I approached a very similar problem, and after asking the right questions at various sources came up with the following...
Any worthy decoder will skip "bad" data until it hits a valid frame header. This is what ID3v2 relies upon to inject additional information into mp3 data. At the server, I'd go with analysis of source MP3 files to only serve valid MP3 frames. If you serve a few silent frames (about 7 should do it), the decoder should have time to settle before ramping up for the next load of (unassociated) MP3 data, avoiding the artefacts you (correctly) assume when concatenating frames from different encoding sessions.

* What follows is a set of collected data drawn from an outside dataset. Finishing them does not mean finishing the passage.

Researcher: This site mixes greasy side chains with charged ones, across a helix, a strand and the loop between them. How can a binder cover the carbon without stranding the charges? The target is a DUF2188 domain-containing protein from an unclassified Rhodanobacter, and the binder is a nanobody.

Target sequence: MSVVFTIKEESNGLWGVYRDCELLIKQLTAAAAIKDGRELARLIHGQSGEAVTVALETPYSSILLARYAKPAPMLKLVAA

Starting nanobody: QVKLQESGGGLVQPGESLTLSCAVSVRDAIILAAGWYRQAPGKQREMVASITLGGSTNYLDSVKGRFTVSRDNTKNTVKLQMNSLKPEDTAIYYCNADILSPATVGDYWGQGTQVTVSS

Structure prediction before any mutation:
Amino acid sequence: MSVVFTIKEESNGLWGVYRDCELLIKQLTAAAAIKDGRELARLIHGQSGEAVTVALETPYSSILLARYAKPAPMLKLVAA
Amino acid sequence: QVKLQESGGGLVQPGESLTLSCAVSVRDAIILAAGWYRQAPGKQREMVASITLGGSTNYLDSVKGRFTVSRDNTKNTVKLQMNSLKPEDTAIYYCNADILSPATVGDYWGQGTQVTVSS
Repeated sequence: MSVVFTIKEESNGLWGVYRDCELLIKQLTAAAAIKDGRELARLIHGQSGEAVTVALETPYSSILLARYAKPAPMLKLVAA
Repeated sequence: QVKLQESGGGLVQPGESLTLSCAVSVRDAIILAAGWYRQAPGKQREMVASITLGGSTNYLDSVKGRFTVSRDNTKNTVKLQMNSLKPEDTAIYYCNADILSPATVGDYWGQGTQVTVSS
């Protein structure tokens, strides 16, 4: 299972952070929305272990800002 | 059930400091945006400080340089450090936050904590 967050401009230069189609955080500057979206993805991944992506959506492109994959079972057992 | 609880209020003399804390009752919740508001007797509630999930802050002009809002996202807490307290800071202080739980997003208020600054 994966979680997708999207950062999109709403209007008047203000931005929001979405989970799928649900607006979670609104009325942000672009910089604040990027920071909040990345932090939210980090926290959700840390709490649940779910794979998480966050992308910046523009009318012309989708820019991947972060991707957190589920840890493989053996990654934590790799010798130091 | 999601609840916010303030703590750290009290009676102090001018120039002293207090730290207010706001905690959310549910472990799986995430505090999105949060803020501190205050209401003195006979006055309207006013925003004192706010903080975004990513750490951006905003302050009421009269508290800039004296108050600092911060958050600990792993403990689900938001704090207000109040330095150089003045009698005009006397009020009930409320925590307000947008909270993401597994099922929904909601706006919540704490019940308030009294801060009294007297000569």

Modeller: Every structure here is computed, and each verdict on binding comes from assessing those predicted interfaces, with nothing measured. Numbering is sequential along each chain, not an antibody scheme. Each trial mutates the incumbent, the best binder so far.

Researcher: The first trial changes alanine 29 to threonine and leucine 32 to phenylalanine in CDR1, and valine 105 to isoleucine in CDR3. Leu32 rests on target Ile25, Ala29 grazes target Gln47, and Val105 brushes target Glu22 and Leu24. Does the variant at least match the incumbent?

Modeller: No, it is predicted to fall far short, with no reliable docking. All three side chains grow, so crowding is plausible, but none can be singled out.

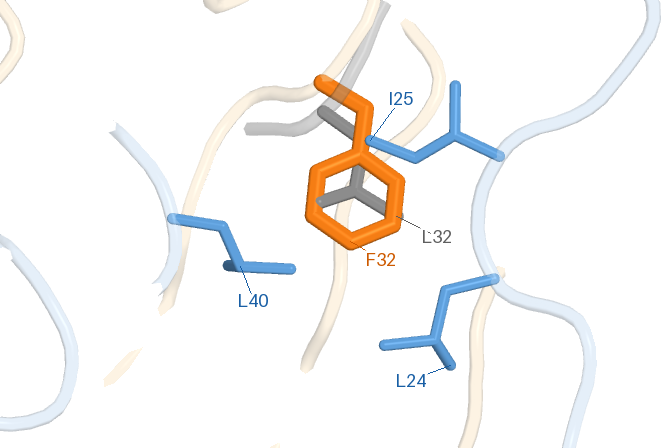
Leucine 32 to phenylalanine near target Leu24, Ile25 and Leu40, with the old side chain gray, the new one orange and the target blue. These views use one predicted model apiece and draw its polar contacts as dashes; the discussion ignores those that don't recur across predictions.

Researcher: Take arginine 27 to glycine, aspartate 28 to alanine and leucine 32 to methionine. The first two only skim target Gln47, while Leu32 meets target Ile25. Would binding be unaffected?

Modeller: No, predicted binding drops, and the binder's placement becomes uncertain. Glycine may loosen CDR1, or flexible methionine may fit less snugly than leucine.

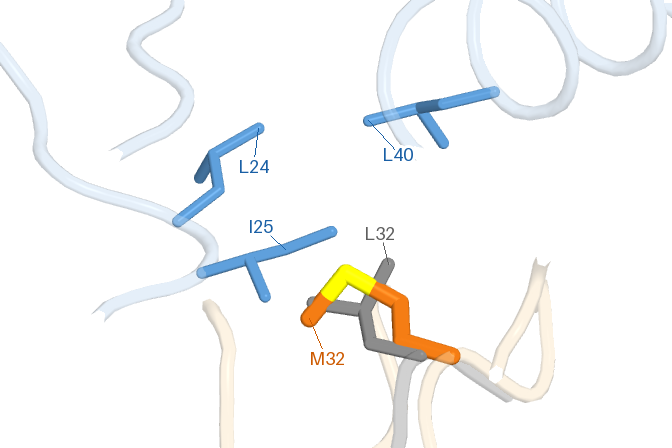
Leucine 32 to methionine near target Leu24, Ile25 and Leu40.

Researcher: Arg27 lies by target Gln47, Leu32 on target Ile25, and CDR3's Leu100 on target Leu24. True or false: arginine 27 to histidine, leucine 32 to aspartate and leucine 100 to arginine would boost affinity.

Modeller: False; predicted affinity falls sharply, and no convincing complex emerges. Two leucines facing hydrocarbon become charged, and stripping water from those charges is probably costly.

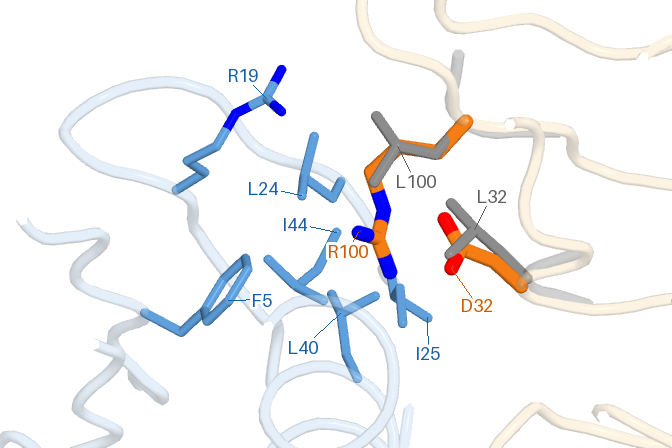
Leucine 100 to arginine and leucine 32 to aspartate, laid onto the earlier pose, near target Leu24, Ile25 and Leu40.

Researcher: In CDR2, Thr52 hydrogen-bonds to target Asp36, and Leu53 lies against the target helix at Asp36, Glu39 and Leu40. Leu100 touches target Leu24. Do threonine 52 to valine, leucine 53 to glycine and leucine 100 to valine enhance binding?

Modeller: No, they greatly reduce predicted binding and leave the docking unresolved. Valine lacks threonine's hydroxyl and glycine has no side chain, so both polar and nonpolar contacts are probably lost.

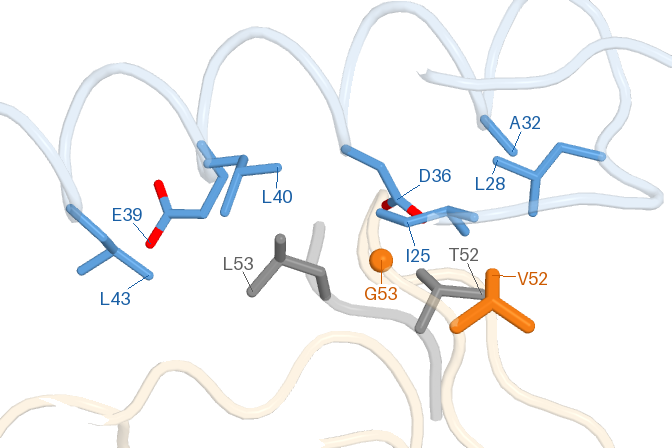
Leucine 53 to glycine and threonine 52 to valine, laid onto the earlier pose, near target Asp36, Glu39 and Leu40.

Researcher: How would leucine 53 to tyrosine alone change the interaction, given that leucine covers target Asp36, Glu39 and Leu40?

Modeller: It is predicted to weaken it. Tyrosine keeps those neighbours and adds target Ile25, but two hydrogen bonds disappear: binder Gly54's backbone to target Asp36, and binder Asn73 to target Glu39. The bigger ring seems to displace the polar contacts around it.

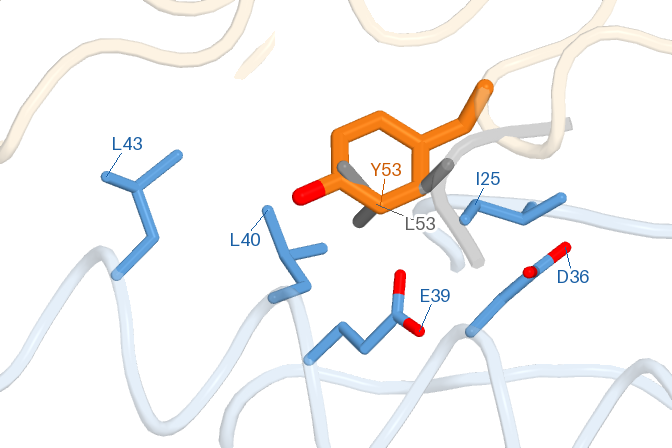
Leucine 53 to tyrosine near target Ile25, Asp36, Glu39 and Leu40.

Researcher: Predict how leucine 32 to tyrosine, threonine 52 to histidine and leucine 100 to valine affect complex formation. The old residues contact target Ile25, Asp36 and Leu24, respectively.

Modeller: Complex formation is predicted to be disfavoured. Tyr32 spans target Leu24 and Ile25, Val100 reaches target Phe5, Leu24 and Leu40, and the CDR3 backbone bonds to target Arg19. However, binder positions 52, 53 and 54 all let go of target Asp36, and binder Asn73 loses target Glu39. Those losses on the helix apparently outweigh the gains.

More problematic is the possible switching of MP3 attributes (1/2 channels, output sample rate etc) between one frame to the next. Some decoders get quite upset when confronted with such a stream, resulting in 1/2 speed playback and the like. So, you need to ensure that all your source material is encoded to the same output attributes otherwise you may come unstuck.
You may have seen this already, but if not:
http://www.devhood.com/tutorials/tutorial_details.aspx?tutorial_id=79&printer=t
I don't see why you would want to concatenate the files. Why don't you use some sort of play list system and just change which file your sending. I would think this would allow more flexibility in the long run, and you wouldn't end up with large MP3 files.